▸ WHAT THE TASK ASKS
Where the string "chain" shows up in a line of the records, copy that line.

--- DATA TO PROCESS ---

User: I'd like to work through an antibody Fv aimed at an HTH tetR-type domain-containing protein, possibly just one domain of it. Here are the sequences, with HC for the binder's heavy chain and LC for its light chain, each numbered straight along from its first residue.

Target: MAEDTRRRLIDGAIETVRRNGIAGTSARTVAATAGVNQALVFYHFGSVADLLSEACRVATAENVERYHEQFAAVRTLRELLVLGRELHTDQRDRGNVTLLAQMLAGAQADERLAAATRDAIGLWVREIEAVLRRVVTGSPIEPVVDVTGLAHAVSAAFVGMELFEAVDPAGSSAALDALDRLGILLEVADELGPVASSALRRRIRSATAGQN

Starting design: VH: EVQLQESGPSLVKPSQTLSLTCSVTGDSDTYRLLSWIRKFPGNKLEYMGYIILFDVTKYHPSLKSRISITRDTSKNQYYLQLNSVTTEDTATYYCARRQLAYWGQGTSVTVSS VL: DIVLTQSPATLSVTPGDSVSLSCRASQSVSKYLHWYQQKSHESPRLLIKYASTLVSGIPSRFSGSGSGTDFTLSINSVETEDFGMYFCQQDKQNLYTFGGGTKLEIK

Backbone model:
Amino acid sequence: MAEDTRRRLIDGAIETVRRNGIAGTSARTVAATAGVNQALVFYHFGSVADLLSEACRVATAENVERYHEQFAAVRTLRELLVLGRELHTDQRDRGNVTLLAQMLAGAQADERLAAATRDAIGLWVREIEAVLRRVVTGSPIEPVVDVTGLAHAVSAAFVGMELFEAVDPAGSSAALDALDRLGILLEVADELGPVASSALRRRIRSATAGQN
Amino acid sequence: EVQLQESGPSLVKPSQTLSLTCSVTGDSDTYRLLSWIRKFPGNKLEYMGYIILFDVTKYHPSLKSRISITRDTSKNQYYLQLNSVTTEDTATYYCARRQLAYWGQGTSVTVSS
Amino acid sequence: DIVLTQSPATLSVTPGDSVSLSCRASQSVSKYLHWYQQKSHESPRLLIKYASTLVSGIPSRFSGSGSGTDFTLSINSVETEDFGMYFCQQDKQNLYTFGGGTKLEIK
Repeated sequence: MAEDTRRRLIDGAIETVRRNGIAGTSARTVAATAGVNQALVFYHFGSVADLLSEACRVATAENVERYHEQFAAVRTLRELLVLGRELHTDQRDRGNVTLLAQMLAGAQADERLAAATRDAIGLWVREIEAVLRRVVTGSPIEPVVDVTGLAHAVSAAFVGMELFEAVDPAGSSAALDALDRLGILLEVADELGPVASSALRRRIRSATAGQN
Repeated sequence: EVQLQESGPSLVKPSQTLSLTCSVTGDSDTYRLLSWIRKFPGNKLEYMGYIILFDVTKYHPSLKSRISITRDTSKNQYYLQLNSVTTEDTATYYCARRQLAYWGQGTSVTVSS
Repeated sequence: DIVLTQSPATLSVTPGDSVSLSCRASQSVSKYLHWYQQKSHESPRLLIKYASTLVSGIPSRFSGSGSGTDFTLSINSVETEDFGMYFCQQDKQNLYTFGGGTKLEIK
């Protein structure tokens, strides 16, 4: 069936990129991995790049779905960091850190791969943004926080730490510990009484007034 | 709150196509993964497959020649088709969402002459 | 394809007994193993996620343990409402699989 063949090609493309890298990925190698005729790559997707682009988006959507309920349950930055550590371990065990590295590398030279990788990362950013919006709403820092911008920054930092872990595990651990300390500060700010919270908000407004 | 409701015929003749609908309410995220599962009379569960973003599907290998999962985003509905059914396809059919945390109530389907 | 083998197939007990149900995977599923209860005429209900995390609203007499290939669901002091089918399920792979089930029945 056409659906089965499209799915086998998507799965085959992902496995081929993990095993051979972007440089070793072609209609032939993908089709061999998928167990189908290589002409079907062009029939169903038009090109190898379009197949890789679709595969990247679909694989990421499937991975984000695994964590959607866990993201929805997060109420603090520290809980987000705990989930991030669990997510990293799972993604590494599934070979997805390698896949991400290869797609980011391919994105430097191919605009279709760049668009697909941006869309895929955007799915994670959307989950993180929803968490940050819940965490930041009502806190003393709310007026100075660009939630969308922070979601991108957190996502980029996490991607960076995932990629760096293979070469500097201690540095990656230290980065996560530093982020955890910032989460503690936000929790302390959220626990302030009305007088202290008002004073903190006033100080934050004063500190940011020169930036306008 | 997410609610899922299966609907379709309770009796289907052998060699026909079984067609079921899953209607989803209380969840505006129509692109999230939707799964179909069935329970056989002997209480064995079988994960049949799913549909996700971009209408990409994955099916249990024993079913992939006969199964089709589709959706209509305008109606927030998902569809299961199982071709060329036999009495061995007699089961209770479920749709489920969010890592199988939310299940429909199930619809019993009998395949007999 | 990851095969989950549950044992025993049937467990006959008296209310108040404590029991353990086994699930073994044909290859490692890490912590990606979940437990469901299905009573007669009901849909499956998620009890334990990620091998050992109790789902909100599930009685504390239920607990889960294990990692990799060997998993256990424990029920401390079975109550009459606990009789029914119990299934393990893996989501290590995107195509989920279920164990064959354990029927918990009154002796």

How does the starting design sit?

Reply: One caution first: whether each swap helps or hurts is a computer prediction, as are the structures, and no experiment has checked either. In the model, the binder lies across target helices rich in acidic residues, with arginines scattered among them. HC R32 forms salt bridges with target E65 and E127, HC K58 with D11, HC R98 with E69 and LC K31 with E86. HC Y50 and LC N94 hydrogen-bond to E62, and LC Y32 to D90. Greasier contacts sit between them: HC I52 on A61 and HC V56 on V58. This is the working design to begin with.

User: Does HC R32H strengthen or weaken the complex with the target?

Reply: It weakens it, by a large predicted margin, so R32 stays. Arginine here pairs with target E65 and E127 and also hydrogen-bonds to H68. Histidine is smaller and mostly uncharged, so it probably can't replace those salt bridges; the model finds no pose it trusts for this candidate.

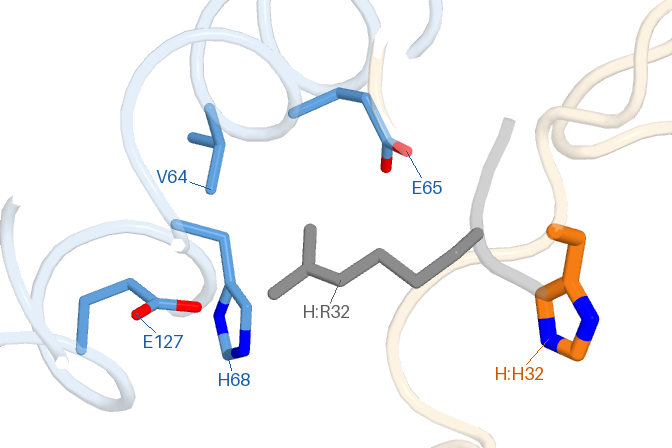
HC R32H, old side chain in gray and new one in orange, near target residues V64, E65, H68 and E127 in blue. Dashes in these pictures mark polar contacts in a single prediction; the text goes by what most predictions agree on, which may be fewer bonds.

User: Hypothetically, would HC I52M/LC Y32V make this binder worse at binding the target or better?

---

▸ RESPONSE FOR THIS EXERCISE
User: I'd like to work through an antibody Fv aimed at an HTH tetR-type domain-containing protein, possibly just one domain of it. Here are the sequences, with HC for the binder's heavy chain and LC for its light chain, each numbered straight along from its first residue.
HC R32H, old side chain in gray and new one in orange, near target residues V64, E65, H68 and E127 in blue. Dashes in these pictures mark polar contacts in a single prediction; the text goes by what most predictions agree on, which may be fewer bonds.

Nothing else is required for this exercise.